### EXERCISE INSTRUCTIONS
What is the number of lines in the entries that contain the word "stays"? Answer with that figure alone.

### Data excerpts
+--
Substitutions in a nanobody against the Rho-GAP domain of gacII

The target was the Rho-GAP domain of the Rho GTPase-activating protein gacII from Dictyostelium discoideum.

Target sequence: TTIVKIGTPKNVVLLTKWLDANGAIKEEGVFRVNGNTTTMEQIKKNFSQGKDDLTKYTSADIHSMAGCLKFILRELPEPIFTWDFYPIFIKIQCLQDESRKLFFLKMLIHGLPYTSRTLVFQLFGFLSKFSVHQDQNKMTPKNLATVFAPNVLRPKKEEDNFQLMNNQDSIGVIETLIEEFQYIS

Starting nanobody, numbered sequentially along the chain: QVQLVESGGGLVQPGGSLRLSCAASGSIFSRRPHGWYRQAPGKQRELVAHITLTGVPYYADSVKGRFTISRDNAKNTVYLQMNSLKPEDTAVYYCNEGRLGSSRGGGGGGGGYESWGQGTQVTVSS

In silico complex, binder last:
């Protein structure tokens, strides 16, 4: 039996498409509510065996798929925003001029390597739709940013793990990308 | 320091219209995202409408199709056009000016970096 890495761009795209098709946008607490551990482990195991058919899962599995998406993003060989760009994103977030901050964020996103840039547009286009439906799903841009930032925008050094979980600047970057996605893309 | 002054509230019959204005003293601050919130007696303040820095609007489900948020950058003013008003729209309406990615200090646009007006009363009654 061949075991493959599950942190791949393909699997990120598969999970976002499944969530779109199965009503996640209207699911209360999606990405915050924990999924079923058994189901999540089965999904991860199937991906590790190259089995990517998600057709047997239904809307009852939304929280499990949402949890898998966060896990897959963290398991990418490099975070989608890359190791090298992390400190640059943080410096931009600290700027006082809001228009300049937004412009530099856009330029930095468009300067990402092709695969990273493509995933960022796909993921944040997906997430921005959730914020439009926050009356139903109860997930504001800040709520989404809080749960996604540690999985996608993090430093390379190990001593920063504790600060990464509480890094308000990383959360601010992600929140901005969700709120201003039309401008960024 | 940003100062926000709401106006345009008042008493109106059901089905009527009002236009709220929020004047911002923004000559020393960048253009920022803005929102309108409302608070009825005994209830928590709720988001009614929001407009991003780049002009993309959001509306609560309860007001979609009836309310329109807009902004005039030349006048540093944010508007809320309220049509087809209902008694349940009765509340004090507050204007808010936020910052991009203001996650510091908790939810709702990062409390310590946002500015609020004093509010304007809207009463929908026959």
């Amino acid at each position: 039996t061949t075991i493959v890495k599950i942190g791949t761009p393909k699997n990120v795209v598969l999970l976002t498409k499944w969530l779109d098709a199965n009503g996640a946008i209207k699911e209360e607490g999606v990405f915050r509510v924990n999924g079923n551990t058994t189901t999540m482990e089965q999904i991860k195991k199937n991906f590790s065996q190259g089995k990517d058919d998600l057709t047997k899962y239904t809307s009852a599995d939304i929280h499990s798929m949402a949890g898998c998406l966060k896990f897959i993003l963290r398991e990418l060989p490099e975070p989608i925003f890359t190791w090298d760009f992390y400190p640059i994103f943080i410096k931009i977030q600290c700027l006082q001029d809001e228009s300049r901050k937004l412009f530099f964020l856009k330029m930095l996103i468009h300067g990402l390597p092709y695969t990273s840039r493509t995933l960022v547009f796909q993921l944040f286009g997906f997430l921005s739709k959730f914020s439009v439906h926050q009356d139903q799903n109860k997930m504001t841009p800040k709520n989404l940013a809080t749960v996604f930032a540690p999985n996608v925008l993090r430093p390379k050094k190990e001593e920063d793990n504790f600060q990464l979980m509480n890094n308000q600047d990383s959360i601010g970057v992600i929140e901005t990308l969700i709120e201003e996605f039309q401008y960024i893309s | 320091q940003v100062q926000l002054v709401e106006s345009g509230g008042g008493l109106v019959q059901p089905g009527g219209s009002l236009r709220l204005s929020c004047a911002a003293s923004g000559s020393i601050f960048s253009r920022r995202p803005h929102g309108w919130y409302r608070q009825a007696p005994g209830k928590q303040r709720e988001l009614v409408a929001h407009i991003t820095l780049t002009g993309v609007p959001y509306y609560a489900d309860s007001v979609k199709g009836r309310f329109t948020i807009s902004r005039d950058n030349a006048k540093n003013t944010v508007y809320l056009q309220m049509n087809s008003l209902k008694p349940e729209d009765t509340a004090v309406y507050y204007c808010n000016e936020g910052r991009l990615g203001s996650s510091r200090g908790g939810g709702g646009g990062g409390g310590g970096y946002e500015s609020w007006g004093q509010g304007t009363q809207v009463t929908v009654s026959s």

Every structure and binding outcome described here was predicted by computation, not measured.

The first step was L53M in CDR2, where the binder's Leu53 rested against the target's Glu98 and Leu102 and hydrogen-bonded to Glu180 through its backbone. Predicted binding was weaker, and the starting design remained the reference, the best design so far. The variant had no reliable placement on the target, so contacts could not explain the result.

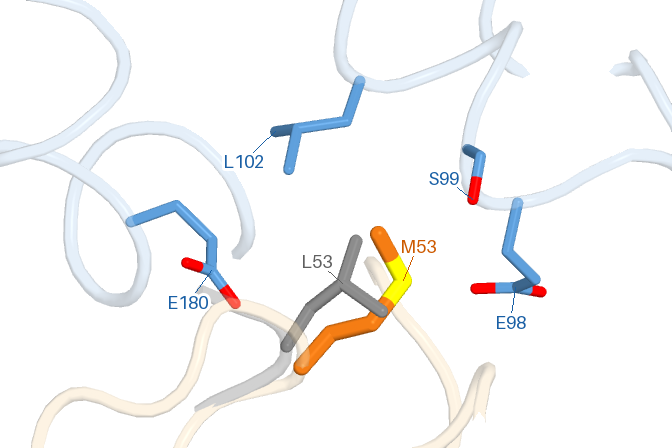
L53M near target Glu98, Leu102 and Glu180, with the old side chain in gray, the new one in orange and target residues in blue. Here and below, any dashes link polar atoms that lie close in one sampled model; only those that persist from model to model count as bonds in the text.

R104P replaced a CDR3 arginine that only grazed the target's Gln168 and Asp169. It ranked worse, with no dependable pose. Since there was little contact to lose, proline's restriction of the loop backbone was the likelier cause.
+--
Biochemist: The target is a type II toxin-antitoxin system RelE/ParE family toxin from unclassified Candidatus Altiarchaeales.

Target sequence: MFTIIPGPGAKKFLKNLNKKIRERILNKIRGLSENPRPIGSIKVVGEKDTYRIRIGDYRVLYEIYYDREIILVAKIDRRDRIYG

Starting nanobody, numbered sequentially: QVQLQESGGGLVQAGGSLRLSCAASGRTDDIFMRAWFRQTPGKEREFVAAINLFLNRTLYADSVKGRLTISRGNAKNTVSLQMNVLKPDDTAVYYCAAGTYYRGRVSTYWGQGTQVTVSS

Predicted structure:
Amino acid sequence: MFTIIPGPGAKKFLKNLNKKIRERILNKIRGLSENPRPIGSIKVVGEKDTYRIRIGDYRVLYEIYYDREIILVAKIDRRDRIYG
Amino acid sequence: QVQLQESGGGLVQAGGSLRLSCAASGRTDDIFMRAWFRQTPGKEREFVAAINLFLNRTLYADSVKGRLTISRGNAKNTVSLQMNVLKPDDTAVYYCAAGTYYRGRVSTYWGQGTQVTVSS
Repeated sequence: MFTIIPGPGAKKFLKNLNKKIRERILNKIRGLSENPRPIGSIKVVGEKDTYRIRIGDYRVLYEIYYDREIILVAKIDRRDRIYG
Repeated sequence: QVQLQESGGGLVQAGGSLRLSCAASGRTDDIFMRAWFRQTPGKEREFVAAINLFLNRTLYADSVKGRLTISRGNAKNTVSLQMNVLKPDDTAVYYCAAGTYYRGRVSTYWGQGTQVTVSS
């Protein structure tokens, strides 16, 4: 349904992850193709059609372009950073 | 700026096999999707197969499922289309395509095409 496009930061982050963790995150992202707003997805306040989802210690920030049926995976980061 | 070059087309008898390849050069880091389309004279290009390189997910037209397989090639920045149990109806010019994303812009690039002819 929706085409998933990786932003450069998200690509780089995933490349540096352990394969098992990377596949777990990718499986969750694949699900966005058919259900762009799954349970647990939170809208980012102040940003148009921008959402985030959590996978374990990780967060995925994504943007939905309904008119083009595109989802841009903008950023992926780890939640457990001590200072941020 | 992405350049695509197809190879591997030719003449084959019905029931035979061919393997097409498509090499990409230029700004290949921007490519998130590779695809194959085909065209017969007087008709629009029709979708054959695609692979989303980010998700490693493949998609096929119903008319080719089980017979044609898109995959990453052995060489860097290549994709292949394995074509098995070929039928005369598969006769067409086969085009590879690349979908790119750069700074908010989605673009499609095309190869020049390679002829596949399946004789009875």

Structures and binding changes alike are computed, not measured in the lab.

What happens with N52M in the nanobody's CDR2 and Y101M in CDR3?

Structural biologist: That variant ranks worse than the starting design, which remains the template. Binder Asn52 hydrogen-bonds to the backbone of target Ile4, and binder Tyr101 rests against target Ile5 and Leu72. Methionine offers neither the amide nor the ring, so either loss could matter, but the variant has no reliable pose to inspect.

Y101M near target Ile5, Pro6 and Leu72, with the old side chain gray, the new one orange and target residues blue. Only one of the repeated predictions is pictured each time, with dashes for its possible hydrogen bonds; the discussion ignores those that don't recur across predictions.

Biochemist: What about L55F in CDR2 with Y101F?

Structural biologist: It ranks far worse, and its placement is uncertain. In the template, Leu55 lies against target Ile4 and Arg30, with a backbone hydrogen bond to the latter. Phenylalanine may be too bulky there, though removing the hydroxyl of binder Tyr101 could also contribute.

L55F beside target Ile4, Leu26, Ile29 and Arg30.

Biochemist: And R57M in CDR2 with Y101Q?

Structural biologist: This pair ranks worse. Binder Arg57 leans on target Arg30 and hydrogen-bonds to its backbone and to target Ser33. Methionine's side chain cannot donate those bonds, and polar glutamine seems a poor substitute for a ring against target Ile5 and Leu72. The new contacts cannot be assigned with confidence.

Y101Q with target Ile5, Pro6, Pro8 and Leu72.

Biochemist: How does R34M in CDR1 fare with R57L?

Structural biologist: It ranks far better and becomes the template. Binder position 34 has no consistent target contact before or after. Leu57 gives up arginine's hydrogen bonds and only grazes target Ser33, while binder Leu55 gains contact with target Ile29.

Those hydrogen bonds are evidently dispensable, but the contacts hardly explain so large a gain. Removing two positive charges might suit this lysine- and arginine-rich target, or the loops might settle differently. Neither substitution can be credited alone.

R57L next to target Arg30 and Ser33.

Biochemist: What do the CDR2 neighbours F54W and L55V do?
+--
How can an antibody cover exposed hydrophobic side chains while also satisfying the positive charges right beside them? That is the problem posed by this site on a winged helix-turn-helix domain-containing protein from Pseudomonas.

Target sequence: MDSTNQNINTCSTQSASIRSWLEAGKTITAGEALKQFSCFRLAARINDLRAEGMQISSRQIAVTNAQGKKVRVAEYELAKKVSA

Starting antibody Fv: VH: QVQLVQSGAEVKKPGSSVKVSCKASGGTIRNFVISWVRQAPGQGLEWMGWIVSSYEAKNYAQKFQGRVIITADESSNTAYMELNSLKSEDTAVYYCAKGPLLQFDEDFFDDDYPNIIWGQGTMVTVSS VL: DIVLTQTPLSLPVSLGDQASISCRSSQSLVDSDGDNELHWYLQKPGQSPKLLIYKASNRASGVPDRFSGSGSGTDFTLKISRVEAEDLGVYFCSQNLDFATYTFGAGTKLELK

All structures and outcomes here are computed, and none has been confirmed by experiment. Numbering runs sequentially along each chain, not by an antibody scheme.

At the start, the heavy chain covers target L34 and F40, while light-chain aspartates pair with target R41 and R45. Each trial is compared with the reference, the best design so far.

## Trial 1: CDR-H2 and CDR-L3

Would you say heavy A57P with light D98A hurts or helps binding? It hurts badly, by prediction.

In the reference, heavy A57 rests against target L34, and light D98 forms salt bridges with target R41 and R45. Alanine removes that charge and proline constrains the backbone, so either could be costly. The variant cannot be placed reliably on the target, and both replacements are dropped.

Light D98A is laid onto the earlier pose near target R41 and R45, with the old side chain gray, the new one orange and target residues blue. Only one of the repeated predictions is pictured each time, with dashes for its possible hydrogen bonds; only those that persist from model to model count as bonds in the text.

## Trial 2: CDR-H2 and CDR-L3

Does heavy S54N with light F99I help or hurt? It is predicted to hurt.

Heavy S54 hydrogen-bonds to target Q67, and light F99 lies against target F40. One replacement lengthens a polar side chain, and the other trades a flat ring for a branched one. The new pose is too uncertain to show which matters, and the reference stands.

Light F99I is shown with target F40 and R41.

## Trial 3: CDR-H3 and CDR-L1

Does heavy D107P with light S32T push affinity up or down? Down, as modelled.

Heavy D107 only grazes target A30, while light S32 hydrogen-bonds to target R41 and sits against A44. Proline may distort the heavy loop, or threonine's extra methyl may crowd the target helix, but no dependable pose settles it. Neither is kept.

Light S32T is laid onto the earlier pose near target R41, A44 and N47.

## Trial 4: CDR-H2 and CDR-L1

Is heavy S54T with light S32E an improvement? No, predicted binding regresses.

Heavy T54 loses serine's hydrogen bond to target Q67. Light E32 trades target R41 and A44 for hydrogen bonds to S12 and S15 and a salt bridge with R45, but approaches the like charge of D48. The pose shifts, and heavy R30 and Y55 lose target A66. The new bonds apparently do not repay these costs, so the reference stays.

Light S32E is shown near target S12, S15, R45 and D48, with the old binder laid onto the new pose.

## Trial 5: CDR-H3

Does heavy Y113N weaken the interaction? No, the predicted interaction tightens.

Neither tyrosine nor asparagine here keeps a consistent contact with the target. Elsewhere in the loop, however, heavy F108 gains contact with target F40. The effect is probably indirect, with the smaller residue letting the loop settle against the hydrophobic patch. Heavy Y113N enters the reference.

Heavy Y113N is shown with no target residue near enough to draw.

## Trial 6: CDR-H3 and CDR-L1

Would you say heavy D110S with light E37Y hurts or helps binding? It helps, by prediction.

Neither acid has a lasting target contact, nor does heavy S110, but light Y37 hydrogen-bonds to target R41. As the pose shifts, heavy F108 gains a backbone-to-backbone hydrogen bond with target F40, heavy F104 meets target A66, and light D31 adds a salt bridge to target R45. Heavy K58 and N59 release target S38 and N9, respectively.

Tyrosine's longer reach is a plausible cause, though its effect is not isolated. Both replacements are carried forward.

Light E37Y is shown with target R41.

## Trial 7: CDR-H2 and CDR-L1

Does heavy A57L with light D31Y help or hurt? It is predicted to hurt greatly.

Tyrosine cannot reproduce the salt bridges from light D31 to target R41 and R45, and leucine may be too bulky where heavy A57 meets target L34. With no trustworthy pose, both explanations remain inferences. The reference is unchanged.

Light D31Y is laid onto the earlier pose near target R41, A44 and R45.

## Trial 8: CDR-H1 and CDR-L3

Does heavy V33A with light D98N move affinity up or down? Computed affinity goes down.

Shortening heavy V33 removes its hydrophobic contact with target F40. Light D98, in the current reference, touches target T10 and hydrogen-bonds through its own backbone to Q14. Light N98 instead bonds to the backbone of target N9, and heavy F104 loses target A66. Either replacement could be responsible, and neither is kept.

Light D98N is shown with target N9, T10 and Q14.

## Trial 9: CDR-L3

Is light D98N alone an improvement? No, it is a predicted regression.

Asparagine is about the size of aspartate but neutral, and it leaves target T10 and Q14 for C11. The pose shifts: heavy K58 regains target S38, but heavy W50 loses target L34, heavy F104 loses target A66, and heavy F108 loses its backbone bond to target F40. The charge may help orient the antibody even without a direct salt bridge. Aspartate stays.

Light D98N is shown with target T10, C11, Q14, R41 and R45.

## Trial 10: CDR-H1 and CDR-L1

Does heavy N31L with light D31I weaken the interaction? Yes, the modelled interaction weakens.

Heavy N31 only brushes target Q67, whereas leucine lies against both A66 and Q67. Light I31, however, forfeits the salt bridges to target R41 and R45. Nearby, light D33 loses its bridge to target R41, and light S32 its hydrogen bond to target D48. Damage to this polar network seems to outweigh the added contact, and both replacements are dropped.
+--
### YOUR SOLUTION
2